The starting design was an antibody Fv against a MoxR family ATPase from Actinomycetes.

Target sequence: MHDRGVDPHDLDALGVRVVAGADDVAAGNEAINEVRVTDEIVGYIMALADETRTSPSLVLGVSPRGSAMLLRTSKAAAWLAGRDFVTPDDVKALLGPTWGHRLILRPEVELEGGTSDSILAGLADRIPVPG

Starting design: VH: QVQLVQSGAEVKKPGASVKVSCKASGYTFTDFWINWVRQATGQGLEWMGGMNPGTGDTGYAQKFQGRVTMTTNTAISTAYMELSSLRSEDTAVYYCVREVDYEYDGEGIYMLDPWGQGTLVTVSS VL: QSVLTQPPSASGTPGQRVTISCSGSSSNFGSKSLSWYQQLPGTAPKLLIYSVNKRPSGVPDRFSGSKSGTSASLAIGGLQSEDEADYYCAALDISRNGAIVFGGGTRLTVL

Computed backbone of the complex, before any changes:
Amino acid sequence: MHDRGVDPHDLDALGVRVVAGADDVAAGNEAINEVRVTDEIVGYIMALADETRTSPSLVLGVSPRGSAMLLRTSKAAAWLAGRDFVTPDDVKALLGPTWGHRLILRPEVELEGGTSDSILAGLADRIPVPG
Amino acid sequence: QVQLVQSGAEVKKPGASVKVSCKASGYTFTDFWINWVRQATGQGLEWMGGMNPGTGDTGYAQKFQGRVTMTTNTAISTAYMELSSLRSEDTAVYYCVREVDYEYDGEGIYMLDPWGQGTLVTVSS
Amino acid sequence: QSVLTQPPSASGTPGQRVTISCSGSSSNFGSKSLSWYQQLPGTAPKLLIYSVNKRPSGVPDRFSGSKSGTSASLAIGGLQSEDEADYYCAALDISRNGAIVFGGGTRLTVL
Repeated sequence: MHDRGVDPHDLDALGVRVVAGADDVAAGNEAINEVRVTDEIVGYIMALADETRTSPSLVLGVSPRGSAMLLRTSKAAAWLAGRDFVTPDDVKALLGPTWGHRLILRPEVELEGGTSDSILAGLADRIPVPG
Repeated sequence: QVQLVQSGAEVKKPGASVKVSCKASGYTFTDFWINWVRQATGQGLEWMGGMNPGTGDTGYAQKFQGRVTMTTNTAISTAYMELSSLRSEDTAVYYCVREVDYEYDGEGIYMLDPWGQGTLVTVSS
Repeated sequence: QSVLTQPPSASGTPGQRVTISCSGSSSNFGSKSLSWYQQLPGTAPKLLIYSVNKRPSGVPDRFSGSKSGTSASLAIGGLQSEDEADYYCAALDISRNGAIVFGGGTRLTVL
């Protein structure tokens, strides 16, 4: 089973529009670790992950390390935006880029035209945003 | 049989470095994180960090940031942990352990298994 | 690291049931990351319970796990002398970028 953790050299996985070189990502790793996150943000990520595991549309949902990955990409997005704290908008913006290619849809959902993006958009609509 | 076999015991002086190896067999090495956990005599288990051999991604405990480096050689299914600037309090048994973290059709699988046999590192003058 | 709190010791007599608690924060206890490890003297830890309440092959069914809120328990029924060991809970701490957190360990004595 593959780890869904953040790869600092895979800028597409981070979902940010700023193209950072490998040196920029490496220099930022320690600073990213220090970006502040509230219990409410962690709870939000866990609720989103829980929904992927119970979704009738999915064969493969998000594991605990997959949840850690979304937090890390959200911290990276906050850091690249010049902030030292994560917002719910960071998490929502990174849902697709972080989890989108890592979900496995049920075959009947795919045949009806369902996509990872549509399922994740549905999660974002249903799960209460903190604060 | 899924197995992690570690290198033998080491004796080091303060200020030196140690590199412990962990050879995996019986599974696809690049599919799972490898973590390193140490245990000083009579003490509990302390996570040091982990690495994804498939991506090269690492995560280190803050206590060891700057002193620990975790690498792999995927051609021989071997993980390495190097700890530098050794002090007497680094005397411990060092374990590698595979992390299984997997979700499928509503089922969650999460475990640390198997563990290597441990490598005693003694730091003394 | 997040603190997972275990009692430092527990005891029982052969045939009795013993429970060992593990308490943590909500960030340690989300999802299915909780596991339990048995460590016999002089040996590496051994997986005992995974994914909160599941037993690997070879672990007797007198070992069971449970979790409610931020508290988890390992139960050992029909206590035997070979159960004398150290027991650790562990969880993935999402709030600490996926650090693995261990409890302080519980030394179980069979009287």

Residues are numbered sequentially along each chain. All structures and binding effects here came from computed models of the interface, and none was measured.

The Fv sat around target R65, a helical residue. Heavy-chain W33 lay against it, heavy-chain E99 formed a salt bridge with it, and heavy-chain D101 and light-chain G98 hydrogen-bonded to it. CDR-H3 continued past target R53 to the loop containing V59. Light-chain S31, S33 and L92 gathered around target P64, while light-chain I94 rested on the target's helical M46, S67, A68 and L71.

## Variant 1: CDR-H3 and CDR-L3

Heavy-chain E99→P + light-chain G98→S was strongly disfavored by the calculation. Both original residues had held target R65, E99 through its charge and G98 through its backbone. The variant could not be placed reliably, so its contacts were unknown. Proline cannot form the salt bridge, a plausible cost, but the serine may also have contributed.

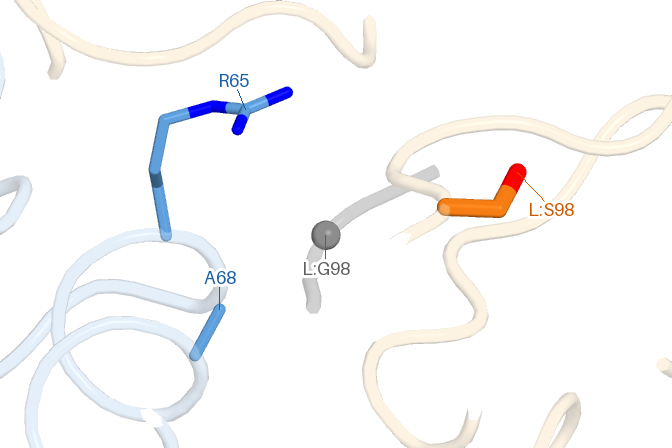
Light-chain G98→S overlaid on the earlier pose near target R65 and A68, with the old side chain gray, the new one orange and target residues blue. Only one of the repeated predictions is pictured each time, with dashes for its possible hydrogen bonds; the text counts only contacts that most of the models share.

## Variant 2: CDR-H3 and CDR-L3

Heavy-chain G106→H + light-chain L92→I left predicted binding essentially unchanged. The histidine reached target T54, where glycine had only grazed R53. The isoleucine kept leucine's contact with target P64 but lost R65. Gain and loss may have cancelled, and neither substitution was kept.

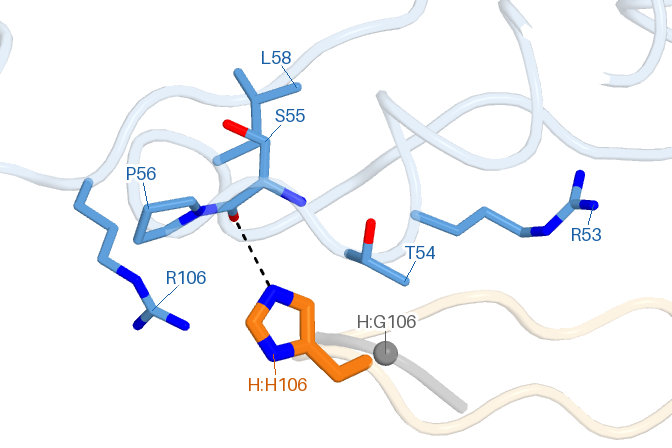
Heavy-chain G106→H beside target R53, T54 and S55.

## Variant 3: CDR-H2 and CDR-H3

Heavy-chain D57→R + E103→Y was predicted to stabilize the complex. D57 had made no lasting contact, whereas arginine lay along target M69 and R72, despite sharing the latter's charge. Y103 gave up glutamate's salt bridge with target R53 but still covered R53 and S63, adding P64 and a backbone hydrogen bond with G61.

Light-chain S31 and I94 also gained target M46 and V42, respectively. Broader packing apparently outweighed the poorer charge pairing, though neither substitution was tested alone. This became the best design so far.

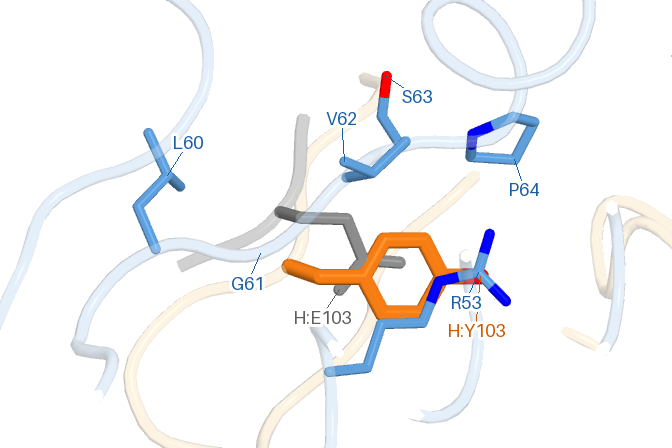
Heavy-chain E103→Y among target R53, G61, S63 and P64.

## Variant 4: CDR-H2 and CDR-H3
•••
= Problem to solve =
Which lines of the data contain the string "backbone"? Copy each one.

= Completed task =
Computed backbone of the complex, before any changes:
Heavy-chain E99→P + light-chain G98→S was strongly disfavored by the calculation. Both original residues had held target R65, E99 through its charge and G98 through its backbone. The variant could not be placed reliably, so its contacts were unknown. Proline cannot form the salt bridge, a plausible cost, but the serine may also have contributed.
Heavy-chain D57→R + E103→Y was predicted to stabilize the complex. D57 had made no lasting contact, whereas arginine lay along target M69 and R72, despite sharing the latter's charge. Y103 gave up glutamate's salt bridge with target R53 but still covered R53 and S63, adding P64 and a backbone hydrogen bond with G61.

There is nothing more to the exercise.